YOUR OBJECTIVE >> Copy nothing but the lines below, from the one with "## Round 3: Y22M+E47S" through the one with "Y22M near target S46.", exactly as written; no pictures should appear.

THE RECORDS >>

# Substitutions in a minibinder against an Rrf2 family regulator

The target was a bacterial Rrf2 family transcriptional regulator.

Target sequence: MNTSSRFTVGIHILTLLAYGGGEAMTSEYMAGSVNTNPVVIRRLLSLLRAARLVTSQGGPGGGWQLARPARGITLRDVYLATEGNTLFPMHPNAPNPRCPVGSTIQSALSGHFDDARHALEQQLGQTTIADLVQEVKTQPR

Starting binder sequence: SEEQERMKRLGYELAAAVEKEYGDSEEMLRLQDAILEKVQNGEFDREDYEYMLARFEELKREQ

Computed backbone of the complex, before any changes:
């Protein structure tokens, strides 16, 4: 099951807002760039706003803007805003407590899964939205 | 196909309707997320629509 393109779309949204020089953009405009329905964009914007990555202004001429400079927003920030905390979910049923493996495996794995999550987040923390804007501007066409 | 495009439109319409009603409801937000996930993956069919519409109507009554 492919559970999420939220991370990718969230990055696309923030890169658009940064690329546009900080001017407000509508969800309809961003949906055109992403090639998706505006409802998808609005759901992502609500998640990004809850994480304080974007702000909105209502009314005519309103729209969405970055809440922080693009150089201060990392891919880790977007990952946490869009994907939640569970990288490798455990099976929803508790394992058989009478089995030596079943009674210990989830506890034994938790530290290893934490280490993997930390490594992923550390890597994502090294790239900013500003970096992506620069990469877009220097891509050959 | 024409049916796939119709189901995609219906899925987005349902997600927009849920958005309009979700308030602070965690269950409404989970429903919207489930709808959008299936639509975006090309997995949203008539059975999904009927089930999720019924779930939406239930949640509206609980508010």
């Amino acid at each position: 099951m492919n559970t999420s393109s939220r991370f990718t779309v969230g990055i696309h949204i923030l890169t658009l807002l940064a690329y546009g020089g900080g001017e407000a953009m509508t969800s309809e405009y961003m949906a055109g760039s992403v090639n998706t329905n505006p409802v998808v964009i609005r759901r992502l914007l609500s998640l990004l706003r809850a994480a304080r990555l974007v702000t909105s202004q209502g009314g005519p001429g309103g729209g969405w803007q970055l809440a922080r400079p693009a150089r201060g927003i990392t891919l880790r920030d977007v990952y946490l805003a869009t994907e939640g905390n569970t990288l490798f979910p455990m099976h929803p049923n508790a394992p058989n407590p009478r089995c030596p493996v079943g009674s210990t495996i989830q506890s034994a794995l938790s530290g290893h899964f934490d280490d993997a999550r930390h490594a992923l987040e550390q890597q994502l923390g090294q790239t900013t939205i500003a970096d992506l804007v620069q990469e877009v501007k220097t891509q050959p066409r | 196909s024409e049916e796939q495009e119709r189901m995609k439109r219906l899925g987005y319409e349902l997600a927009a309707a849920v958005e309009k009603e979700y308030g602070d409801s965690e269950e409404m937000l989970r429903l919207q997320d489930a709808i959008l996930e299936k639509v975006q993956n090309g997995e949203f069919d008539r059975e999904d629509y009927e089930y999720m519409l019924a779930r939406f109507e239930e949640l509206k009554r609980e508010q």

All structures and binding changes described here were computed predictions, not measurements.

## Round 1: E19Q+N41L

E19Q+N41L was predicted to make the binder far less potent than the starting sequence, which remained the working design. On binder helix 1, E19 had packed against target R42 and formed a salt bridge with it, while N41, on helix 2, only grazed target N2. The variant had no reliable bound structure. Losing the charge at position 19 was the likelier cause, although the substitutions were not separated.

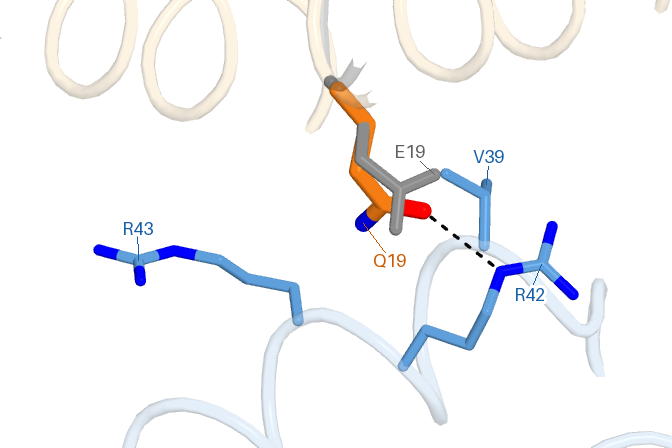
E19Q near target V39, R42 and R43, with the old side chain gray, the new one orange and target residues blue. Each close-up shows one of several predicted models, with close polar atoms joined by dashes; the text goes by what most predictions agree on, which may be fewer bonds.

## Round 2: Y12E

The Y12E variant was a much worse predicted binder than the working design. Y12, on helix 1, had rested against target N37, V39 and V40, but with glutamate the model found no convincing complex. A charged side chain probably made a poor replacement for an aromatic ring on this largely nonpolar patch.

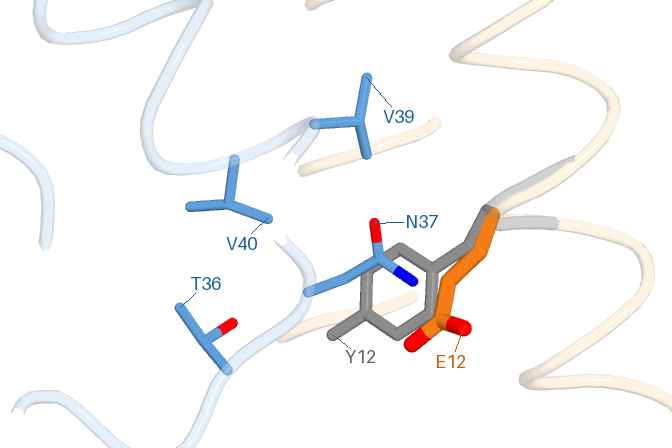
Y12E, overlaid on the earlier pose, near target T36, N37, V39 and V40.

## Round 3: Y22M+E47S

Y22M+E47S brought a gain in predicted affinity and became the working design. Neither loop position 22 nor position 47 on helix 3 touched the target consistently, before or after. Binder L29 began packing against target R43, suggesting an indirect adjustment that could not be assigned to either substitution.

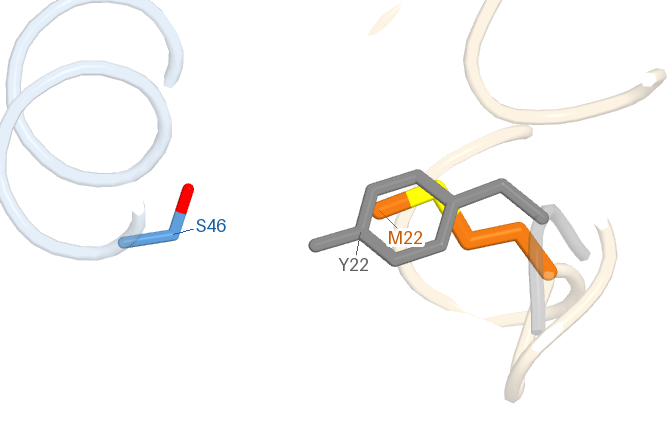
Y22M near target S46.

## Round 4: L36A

WRITTEN SOLUTION >>
## Round 3: Y22M+E47S

Y22M+E47S brought a gain in predicted affinity and became the working design. Neither loop position 22 nor position 47 on helix 3 touched the target consistently, before or after. Binder L29 began packing against target R43, suggesting an indirect adjustment that could not be assigned to either substitution.

Y22M near target S46.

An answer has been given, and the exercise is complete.